Extracted data.
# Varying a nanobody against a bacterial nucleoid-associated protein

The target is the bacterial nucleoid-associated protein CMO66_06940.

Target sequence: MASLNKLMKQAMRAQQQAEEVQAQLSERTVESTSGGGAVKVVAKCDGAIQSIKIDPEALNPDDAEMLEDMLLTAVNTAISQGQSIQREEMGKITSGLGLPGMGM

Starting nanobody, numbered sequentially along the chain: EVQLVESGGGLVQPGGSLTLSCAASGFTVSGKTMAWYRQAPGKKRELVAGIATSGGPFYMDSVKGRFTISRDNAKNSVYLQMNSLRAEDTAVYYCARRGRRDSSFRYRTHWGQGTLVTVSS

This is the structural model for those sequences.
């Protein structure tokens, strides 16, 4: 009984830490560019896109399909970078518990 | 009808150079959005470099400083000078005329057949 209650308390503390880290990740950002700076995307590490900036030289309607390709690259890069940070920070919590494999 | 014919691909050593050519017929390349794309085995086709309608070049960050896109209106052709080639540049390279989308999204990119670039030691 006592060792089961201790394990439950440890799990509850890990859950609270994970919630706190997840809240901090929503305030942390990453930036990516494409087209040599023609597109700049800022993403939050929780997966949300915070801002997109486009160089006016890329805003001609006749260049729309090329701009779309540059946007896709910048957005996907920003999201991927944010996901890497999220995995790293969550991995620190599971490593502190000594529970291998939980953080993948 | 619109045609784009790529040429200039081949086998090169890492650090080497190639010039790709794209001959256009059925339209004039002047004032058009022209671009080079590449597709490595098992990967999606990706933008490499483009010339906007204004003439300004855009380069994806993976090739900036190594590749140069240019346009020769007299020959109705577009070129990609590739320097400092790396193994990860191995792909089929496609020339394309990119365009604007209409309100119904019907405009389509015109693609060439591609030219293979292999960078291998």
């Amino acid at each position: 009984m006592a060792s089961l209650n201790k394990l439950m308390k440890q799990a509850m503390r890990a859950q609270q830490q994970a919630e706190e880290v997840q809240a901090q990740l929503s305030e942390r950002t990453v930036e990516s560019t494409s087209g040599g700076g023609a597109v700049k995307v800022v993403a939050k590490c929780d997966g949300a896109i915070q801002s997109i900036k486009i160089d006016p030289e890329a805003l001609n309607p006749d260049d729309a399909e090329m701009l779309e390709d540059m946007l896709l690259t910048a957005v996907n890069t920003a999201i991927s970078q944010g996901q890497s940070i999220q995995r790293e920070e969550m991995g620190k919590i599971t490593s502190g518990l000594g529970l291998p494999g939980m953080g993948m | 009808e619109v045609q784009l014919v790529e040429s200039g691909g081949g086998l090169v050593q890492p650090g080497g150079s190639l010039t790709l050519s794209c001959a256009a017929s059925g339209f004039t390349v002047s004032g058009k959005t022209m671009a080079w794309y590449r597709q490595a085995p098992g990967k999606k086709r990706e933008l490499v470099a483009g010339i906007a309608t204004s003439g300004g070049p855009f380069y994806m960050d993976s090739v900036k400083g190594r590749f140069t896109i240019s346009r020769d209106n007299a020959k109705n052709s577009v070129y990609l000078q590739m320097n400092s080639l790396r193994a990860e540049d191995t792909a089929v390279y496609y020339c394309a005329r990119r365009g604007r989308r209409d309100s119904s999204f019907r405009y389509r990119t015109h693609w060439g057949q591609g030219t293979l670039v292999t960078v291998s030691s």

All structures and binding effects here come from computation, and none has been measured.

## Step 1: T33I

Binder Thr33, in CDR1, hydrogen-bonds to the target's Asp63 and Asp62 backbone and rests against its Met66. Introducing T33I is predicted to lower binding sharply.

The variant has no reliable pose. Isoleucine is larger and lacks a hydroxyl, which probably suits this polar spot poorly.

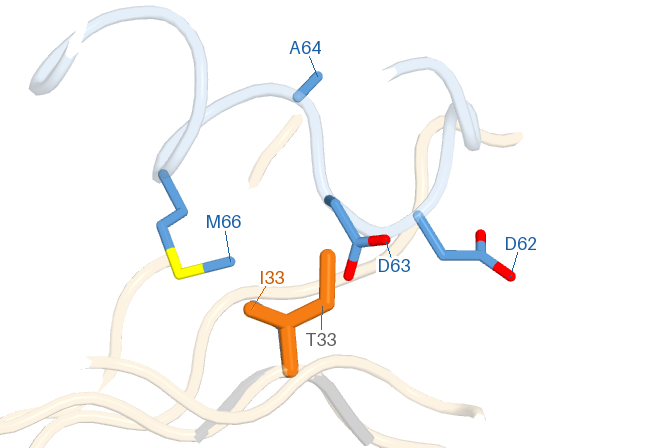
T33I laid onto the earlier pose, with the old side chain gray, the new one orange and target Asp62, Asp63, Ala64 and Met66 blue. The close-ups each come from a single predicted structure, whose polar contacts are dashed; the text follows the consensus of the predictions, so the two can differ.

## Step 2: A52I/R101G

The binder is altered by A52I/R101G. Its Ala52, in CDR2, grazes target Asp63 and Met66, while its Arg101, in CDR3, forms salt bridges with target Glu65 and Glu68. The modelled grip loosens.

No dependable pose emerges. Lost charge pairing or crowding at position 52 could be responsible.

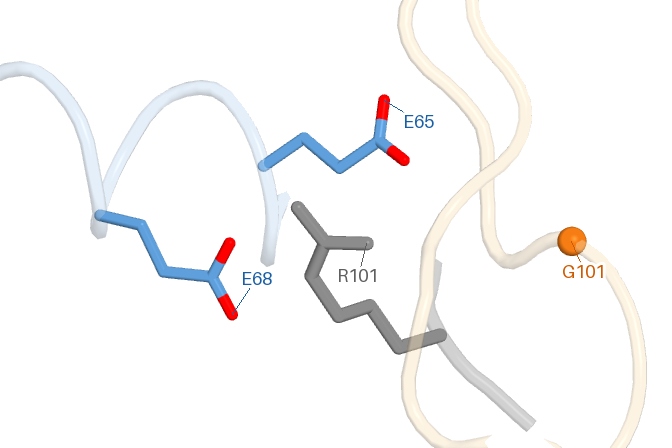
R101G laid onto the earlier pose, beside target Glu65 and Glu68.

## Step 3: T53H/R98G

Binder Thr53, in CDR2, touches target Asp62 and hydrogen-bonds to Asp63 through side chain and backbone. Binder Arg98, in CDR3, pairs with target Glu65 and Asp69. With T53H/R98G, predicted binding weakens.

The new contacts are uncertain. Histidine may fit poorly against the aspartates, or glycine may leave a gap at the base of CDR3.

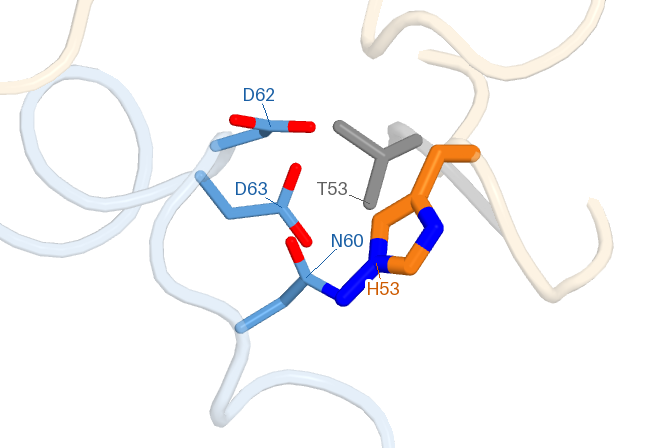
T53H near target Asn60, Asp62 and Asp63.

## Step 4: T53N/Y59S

Problem. Return only the lines between the one holding "Binder Thr33, in" and the one holding "The variant has", inclusive, exactly as they appear above.

Exercise answer.
Binder Thr33, in CDR1, hydrogen-bonds to the target's Asp63 and Asp62 backbone and rests against its Met66. Introducing T33I is predicted to lower binding sharply.

The variant has no reliable pose. Isoleucine is larger and lacks a hydroxyl, which probably suits this polar spot poorly.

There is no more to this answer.